### What is expected
Restrict the output to the lines below starting at the one that contains "The starting nanobody, numbered" and ending at the one that contains "Predicted starting complex, target", and restate them word for word, both ends included.

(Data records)
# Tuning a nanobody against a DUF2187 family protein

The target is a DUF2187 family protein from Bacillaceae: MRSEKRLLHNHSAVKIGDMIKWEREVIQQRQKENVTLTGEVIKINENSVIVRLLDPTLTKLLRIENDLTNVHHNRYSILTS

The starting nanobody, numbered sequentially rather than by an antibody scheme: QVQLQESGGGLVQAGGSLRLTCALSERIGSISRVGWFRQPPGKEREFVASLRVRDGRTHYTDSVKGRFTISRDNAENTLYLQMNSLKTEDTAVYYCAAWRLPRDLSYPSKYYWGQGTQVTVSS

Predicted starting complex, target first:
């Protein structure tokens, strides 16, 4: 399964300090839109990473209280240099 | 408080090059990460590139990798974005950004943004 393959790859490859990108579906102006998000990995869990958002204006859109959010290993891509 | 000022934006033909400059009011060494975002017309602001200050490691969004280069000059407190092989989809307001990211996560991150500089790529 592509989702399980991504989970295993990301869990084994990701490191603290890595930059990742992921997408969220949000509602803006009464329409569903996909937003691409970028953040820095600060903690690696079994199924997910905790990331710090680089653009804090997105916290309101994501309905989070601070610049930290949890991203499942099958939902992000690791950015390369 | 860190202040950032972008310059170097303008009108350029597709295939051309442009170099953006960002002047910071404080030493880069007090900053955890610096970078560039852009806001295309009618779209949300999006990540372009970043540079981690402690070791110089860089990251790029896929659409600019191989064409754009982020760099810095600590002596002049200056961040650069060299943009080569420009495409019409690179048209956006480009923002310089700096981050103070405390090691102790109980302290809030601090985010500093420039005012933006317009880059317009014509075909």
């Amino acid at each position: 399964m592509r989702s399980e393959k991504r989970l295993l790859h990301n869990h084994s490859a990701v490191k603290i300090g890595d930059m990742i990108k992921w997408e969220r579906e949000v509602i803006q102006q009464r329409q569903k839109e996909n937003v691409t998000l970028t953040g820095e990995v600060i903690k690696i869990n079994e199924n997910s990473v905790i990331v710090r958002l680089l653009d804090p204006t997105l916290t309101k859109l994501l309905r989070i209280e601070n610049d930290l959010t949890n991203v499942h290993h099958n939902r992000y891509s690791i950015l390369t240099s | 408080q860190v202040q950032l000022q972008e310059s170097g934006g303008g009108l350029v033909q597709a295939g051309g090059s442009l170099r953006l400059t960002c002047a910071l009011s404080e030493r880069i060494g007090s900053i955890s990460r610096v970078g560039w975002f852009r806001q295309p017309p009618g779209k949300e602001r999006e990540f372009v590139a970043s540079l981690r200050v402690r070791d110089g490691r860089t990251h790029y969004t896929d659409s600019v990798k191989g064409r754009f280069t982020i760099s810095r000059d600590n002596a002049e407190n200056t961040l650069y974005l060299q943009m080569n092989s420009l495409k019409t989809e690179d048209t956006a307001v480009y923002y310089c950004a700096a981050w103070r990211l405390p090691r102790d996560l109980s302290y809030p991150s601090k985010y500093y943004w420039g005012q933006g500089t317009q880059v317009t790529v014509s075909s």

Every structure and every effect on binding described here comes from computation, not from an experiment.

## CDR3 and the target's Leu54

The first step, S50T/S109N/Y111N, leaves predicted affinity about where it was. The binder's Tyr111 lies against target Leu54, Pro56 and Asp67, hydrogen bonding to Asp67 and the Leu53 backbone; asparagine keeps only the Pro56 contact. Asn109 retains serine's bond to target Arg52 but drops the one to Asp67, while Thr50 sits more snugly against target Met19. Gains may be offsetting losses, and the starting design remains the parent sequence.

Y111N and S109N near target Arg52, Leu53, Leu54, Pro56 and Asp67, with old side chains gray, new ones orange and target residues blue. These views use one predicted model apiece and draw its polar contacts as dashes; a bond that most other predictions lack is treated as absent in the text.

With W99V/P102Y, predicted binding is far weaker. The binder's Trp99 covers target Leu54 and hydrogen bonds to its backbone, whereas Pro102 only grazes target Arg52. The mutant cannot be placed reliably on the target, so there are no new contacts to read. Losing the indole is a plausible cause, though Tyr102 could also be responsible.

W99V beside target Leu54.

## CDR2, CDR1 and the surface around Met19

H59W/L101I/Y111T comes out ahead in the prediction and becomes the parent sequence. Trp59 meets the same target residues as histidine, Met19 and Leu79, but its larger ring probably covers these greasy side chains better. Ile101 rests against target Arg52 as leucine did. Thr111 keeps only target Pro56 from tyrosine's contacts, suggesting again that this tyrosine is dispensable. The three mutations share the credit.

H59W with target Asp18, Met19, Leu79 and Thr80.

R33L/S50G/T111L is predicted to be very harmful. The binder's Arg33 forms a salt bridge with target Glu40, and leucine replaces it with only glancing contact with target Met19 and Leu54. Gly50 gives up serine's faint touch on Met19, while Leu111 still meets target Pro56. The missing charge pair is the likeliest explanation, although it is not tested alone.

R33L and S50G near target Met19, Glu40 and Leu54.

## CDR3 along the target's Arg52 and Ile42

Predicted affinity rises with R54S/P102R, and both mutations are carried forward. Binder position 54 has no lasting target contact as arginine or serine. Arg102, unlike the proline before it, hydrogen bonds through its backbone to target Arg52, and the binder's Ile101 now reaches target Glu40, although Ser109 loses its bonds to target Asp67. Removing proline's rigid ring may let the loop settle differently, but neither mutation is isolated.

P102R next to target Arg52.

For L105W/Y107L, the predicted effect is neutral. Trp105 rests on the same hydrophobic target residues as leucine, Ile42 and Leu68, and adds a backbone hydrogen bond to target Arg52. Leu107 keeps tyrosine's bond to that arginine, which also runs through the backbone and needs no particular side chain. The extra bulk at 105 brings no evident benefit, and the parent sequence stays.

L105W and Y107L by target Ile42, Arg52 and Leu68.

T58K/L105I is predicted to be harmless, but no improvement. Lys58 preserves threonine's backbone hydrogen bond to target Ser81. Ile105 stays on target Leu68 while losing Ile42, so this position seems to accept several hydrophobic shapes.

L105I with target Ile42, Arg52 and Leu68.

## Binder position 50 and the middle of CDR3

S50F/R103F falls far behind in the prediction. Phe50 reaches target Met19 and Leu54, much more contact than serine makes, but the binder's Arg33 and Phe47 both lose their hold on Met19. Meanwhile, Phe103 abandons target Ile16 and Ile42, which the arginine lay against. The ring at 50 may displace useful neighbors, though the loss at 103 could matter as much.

### Task solution
The starting nanobody, numbered sequentially rather than by an antibody scheme: QVQLQESGGGLVQAGGSLRLTCALSERIGSISRVGWFRQPPGKEREFVASLRVRDGRTHYTDSVKGRFTISRDNAENTLYLQMNSLKTEDTAVYYCAAWRLPRDLSYPSKYYWGQGTQVTVSS

Predicted starting complex, target first:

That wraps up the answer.